Na pewno nie była to zazdrość, przecież on mnie kompletnie nie zna.

- Kimś kim ty nigdy dla mnie nie będziesz. - odpowiedziałam pewnym głosem. - Ciao Papà, arrivederci Diavolo.  Mam nadzieję, że już nigdy się nie spotkamy.

Z całego tego zamieszania zapomniałam, że nie dałam znać Suzzy, że bezpiecznie wróciłam do domu. Miałam tylko nadzieję, że nie zdążyła rozesłać mojego nagrania, tak jak zagroziła. Nie zwlekając dłużej, wybrałam numer do Davis, która za drugim sygnałem odebrała.

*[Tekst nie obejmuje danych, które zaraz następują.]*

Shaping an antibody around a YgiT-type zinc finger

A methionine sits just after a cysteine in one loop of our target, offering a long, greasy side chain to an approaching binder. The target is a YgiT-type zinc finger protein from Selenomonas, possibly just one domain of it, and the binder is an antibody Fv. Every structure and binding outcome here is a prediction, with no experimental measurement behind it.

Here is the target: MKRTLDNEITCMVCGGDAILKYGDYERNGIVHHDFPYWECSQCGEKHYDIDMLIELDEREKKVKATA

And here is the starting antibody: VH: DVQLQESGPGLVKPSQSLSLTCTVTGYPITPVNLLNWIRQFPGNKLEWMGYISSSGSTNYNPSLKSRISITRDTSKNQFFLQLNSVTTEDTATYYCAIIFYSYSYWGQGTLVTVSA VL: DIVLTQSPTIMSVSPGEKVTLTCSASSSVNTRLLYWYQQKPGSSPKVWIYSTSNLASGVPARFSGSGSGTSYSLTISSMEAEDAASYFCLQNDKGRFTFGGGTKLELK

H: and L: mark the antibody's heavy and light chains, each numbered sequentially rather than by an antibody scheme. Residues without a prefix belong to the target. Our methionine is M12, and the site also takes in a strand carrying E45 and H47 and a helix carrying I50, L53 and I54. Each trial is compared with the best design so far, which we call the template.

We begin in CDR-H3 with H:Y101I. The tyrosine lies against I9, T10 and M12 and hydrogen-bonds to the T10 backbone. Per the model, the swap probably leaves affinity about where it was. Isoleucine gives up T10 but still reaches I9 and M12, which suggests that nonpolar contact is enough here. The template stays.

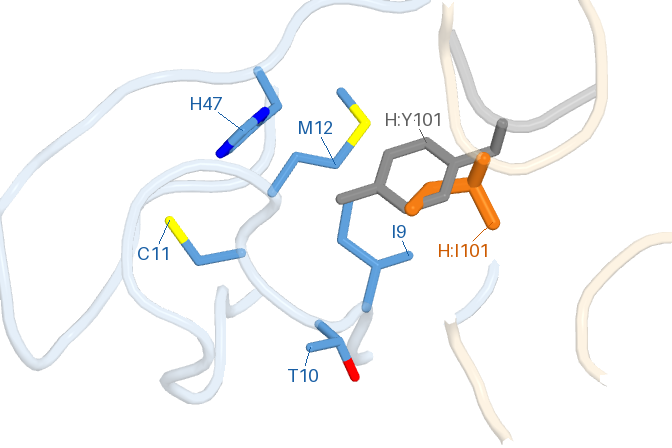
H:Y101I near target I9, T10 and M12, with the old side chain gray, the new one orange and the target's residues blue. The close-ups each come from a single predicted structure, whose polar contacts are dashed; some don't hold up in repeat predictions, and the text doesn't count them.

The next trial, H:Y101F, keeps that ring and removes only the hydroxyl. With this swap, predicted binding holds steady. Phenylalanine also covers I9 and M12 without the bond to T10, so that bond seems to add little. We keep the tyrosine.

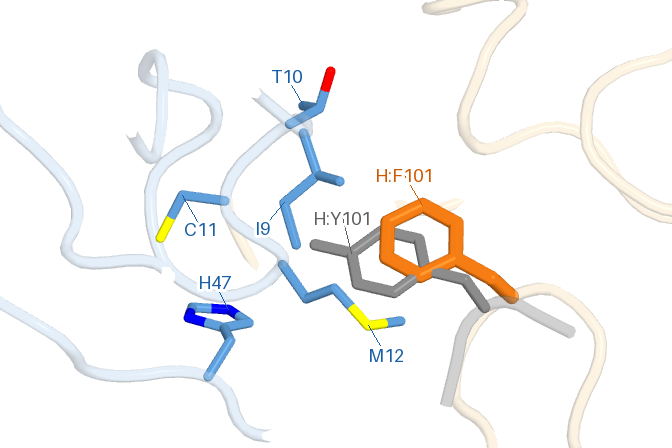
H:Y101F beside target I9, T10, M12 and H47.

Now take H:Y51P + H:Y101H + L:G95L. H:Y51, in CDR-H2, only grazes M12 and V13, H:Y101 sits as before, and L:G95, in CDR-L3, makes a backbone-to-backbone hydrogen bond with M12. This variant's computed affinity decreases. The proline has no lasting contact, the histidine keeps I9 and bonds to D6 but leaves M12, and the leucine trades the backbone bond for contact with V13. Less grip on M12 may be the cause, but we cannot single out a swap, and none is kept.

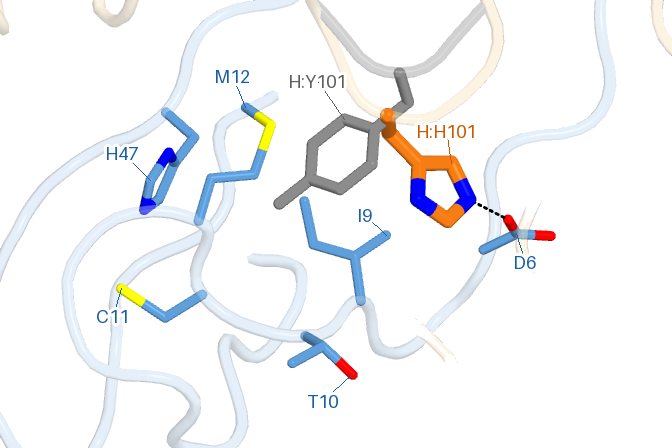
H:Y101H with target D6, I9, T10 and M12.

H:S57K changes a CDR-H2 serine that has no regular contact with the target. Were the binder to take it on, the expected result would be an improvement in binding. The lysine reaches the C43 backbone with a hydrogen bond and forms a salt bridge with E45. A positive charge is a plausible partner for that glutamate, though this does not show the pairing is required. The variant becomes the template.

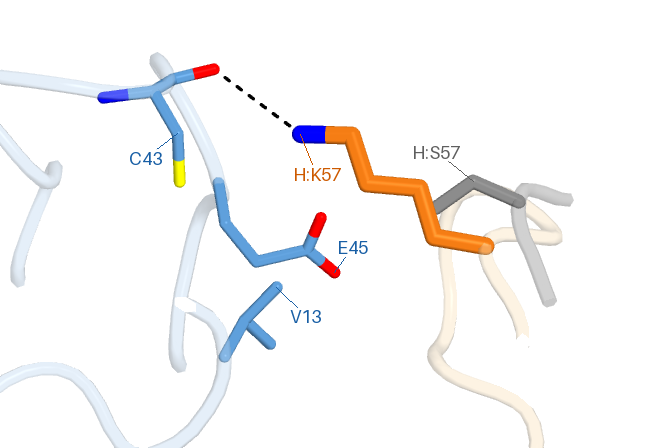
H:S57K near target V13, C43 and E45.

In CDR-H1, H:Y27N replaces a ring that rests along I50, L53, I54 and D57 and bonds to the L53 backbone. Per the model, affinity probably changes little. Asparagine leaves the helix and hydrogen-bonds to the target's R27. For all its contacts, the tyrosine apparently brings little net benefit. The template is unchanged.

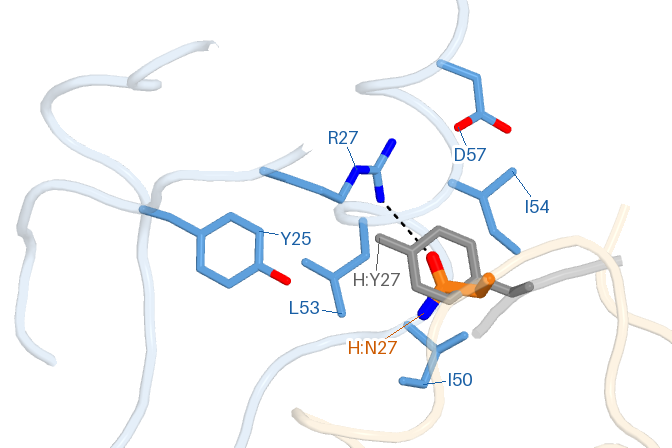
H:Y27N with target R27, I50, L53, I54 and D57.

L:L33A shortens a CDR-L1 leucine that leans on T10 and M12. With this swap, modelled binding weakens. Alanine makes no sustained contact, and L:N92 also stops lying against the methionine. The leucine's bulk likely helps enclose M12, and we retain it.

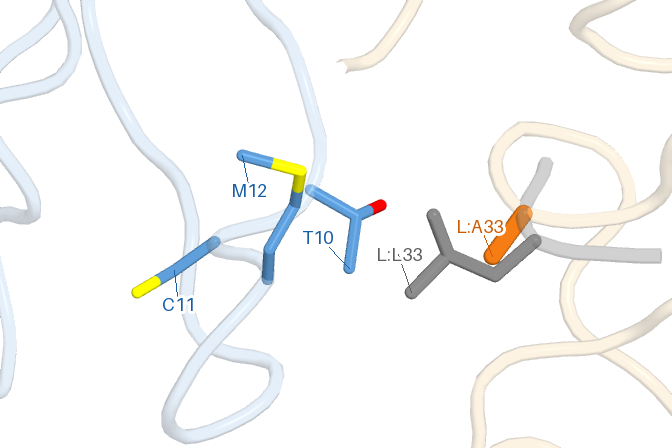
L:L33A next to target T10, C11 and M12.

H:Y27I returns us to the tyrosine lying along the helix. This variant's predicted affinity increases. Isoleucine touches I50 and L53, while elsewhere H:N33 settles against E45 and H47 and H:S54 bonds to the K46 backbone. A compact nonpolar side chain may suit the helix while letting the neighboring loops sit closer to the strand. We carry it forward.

- Czy tyś kurwa do reszty zwariowała?! - krzyknęła dziewczyna, nawet się nie wysilając na uprzejmość. - Dzwoniłam do ciebie z dobre dwadzieścia razy i nawet nie raczyłaś odebrać tego pierdolonego telefonu!

- Salve Suzzy, też się cieszę, że cię słyszę. - powiedziałam z wyraźnym sarkazmem w głosie. - I uprzedzając twoje uprzejme pytanie, nie, nie zwariowałam.  Właśnie idę do Willa, więc niestety muszę kończyć. Arrivederci, Ti amo Suzyy. - rozłączyłam się, nie dając możliwości blondynce, aby dokończyła swój wywód.

Mając już za sobą rozmowę z jakże kochaną Davis, postanawiam zamówić ubera, gdyż pogoda była tak piękna, jak moje przyjazne stosunki do Diavola. Czyli jednym słowem pogoda była chujowa. Czekając na ubera, moją uwagę przykuli mężczyźni, którzy przyjechali wraz z brunetem. Palili swoje papierosy, nawet nie zauważając, że nie są już sami. Przybliżyłam się z zamiarem podsłuchania o czym rozmawiali, gdy poczułam z tyłu głowy zimny przedmiot. Nie wiedząc o co chodzi, obróciłam się powoli i to co wtedy zobaczyłam, pozostanie w mojej pamięci na zawsze. Owym przedmiotem był pistolet. Wymierzony prosto we mnie.

Nigdy bym nie przypuszczała, że będę zależna od kogoś, czy pozostanę przy życiu czy jednak nie.